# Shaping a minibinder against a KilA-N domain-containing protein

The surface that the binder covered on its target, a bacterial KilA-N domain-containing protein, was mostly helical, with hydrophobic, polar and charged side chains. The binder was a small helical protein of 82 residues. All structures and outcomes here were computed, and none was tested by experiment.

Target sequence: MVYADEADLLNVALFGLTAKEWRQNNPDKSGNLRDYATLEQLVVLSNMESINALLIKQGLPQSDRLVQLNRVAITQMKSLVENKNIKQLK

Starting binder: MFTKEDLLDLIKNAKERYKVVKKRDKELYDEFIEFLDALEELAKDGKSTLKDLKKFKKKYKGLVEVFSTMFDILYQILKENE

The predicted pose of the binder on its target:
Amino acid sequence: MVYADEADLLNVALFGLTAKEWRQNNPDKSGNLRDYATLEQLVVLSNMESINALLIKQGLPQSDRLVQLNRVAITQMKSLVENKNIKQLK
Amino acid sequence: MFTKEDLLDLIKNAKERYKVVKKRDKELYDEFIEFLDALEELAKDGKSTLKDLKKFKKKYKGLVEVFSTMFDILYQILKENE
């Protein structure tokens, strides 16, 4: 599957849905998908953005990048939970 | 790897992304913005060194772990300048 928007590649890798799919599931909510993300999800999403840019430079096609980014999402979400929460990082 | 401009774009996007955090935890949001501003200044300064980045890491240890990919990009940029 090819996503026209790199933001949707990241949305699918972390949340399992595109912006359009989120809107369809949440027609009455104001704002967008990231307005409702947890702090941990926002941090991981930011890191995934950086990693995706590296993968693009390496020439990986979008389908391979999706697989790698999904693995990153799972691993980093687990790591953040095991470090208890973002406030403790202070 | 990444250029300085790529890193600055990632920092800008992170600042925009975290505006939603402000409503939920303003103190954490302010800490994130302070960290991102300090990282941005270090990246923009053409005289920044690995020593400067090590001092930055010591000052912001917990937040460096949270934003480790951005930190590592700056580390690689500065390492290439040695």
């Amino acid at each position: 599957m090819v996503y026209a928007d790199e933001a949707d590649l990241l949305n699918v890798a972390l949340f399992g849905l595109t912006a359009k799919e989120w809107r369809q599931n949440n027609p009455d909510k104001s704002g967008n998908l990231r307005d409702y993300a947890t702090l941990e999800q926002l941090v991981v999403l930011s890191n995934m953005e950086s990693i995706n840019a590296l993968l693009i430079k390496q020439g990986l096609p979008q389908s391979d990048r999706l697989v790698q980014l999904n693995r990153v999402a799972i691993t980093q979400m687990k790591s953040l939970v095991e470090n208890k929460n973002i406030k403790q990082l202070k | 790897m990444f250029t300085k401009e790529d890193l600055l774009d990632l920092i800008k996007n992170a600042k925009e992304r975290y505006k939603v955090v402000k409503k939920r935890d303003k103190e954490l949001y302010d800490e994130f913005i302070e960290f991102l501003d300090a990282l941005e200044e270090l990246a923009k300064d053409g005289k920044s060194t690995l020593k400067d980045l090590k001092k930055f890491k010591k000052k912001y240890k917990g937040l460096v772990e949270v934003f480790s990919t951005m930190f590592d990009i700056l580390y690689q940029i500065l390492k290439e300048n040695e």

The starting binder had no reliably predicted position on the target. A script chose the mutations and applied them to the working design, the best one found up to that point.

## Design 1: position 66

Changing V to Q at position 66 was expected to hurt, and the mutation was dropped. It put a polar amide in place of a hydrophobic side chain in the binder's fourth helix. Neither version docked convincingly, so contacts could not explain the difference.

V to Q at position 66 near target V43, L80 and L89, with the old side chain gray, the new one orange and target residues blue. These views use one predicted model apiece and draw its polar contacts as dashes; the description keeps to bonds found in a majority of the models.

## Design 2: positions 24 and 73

++++++++

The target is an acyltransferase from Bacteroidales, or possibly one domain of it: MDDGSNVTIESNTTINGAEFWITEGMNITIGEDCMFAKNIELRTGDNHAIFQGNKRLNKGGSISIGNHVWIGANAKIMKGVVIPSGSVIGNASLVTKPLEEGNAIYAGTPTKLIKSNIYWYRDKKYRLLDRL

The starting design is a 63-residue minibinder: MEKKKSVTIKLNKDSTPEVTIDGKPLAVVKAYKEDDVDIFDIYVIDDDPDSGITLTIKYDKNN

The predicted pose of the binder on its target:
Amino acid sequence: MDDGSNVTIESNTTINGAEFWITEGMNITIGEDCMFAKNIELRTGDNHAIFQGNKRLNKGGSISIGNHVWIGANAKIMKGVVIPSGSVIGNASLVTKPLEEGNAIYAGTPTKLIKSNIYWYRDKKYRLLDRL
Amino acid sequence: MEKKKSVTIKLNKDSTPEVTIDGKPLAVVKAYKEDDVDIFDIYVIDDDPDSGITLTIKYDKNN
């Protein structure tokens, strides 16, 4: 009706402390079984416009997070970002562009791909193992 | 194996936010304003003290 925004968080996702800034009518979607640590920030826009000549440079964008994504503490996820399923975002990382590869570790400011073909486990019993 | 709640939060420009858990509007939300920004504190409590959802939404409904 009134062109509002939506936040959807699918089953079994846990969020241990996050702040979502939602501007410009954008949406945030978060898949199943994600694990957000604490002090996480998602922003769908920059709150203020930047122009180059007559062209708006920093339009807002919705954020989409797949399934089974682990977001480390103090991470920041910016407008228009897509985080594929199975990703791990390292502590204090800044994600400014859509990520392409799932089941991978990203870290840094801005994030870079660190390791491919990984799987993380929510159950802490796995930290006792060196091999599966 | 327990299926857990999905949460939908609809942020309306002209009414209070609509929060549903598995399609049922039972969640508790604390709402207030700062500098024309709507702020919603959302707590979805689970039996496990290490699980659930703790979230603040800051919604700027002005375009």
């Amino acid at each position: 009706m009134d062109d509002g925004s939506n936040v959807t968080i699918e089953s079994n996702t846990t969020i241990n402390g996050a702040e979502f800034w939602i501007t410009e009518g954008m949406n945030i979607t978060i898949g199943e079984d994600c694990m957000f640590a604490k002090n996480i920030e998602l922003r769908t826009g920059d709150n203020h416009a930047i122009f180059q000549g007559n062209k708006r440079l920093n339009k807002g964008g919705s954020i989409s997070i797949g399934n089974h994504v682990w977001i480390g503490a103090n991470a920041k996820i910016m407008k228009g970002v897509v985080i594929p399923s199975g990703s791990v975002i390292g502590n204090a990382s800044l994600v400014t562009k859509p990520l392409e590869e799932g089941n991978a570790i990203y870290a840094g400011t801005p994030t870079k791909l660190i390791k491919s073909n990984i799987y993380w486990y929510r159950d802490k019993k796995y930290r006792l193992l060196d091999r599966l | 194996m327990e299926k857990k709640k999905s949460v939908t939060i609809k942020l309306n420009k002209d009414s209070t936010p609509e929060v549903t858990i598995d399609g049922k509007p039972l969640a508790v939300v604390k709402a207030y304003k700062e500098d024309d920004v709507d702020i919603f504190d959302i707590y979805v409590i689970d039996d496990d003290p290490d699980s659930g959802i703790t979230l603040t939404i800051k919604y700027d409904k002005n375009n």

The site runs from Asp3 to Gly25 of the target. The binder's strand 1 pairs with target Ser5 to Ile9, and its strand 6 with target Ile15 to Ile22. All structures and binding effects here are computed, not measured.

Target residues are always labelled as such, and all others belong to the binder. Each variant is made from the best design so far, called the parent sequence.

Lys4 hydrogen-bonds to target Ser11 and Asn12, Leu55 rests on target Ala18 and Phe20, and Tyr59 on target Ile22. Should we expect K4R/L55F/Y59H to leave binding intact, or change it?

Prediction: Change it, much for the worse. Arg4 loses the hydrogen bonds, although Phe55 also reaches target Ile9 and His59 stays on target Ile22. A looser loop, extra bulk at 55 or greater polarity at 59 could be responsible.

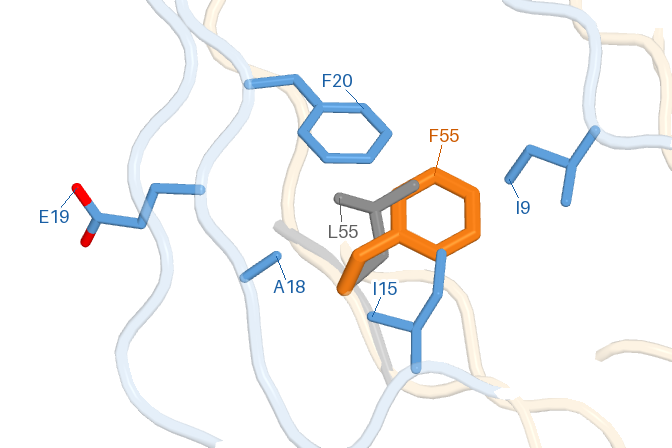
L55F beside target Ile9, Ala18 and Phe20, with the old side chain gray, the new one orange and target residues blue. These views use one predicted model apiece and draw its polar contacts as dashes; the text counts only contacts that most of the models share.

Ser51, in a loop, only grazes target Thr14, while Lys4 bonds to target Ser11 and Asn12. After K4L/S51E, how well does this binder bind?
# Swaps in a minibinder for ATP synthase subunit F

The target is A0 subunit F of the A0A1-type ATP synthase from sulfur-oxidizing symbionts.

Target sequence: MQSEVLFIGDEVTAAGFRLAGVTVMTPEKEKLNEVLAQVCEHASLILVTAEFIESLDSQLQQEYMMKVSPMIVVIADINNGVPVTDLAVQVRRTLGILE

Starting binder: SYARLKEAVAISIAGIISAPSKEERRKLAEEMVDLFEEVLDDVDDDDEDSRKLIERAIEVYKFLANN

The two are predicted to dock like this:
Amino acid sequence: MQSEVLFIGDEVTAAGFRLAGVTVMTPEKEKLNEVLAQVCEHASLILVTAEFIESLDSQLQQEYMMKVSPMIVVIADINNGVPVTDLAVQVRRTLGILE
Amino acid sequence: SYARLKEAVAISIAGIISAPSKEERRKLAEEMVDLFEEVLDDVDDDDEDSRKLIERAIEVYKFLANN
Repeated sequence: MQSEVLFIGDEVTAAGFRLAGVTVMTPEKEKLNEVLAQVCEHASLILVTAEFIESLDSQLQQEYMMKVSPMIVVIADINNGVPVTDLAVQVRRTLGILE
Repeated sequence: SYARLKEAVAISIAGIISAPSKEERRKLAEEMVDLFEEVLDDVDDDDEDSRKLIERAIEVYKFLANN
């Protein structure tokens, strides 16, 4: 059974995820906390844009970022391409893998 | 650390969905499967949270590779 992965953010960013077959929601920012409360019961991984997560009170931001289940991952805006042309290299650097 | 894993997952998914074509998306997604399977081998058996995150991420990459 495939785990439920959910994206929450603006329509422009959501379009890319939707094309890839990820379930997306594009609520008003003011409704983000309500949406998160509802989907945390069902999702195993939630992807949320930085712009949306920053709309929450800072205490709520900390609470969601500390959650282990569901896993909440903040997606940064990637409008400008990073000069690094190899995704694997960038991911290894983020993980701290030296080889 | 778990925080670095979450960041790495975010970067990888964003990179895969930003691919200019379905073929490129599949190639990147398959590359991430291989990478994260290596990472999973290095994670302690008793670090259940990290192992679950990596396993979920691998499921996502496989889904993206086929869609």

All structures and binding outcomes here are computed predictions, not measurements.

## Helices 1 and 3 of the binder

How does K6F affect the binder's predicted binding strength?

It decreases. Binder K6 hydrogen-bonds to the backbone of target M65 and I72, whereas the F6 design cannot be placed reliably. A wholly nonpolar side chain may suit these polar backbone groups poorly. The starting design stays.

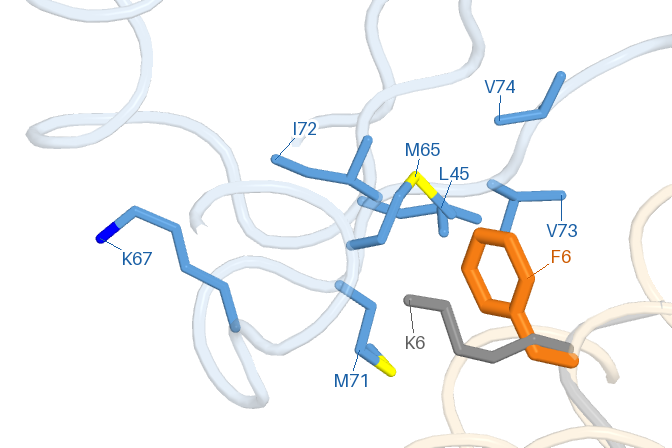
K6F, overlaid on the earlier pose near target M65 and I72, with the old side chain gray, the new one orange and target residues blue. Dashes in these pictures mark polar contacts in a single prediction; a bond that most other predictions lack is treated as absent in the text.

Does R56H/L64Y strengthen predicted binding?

++++++++

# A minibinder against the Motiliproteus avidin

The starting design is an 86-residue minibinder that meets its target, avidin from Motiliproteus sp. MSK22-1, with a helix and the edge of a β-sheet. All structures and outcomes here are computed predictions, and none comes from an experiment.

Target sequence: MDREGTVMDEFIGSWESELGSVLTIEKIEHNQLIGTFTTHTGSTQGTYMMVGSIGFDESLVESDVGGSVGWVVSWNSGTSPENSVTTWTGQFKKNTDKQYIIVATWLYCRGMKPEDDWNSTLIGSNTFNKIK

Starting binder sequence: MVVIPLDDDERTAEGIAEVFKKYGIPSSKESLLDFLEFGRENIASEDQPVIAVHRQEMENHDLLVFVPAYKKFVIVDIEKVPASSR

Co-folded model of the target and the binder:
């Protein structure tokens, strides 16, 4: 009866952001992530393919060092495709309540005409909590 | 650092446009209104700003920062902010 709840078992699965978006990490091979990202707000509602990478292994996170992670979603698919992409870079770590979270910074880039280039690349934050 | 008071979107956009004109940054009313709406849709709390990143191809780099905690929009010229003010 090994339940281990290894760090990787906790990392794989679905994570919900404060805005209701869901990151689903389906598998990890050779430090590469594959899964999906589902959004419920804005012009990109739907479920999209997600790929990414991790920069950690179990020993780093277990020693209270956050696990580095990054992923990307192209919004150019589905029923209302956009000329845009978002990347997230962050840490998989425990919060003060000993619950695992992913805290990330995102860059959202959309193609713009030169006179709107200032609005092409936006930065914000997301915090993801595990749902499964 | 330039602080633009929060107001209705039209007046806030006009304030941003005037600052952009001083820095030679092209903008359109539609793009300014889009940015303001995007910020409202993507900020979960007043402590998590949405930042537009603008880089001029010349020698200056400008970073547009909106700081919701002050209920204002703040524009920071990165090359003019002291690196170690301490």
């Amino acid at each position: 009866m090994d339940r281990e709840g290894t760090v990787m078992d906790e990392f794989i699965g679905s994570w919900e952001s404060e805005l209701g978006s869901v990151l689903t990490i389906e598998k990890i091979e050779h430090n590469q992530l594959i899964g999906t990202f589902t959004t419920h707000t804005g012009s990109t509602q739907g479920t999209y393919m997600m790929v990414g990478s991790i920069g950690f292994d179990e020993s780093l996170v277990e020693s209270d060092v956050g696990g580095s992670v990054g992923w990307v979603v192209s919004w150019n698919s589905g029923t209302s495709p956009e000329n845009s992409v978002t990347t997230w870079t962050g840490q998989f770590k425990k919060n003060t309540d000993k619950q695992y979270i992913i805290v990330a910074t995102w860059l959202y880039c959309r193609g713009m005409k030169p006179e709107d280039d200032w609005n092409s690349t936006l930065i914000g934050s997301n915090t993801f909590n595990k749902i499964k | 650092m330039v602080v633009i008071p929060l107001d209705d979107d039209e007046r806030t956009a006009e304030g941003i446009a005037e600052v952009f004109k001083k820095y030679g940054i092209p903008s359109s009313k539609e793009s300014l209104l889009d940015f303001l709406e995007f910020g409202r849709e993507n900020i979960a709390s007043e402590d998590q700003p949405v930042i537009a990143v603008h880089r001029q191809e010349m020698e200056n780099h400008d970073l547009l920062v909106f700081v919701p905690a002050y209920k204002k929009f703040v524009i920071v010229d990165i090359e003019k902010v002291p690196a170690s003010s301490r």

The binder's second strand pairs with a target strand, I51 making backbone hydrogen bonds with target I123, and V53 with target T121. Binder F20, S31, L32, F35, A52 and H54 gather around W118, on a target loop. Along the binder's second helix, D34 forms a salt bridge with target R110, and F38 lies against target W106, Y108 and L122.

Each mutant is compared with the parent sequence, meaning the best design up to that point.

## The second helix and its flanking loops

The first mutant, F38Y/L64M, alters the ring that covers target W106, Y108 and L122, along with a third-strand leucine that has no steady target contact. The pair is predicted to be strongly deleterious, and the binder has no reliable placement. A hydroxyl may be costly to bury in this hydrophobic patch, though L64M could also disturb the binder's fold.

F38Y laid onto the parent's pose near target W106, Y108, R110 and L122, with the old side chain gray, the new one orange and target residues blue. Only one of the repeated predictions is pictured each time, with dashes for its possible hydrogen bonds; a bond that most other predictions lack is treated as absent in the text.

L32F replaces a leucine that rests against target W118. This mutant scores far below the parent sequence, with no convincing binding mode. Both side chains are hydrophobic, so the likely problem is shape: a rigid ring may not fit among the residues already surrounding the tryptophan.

++++++++

Where a line of the data includes the string "Motiliproteus", list that line.

> **Answer to this problem**
# A minibinder against the Motiliproteus avidin
The starting design is an 86-residue minibinder that meets its target, avidin from Motiliproteus sp. MSK22-1, with a helix and the edge of a β-sheet. All structures and outcomes here are computed predictions, and none comes from an experiment.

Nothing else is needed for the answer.